French art critic and mystic (1872–1962)

Pascal Forthuny (24 March 1872 - 29 April 1962) was a French art critic, clairvoyant medium and novelist.

==Biography==

Forthuny was born as Georges Léopold Cochet in Paris in 1872. He developed his alleged paranormal abilities of automatic writing, clairvoyance and psychometry in the 1920s after his son died in a plane crash. He was tested by psychical researchers such as Eugéne Osty and Charles Richet who were convinced he had genuine paranormal powers.
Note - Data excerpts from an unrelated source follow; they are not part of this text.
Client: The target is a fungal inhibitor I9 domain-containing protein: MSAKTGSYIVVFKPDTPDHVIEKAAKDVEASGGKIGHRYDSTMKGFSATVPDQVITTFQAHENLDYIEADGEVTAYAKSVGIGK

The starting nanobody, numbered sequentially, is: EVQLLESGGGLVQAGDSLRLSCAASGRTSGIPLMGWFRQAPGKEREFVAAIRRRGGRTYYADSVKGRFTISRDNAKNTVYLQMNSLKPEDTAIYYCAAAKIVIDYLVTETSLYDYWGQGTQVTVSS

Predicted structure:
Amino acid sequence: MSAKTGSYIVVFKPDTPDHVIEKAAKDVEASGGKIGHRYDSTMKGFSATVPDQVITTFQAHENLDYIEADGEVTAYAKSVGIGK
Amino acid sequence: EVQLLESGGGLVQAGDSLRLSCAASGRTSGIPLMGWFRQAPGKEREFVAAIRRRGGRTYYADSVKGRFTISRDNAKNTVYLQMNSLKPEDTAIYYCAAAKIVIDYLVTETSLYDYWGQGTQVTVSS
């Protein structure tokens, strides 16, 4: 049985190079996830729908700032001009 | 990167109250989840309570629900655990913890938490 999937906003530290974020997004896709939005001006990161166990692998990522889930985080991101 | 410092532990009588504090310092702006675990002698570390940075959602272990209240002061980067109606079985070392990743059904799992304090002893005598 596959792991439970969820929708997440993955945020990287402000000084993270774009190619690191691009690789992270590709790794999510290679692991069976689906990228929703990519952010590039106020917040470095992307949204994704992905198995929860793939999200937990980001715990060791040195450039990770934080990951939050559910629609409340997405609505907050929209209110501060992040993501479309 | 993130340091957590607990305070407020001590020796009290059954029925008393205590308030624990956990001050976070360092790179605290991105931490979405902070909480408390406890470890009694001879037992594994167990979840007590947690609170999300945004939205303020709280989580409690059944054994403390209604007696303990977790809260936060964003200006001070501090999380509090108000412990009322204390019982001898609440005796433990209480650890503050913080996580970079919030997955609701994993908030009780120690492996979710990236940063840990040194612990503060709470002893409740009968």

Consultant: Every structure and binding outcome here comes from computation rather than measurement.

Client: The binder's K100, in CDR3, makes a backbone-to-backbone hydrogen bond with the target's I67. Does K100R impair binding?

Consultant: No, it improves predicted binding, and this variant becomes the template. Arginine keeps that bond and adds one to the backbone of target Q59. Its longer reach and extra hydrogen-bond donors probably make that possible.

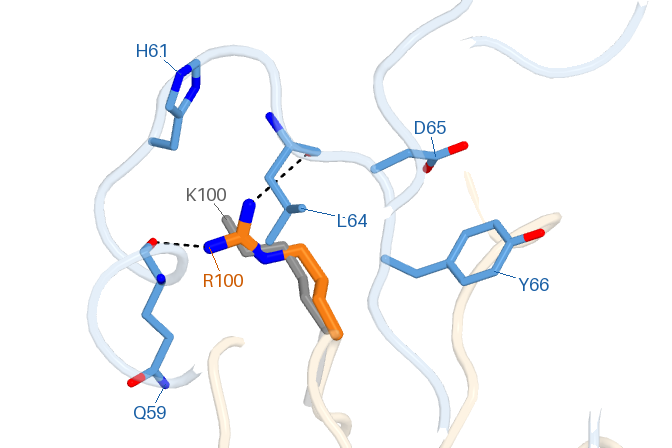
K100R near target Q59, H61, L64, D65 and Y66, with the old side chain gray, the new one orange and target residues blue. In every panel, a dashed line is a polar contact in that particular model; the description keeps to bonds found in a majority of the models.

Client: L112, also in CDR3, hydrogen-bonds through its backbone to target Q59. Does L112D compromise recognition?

Other researchers were more skeptical. Samuel Soal wrote that Forthuny's work was "not always above suspicion." During an anonymous sitting in 1929, Forthuny had pretended to obtain his name by automatic writing but it was discovered that he previously attended lunch with psychical researchers Eleanor Sidgwick and V. J. Woolley who told him the afternoon sitter was Soal.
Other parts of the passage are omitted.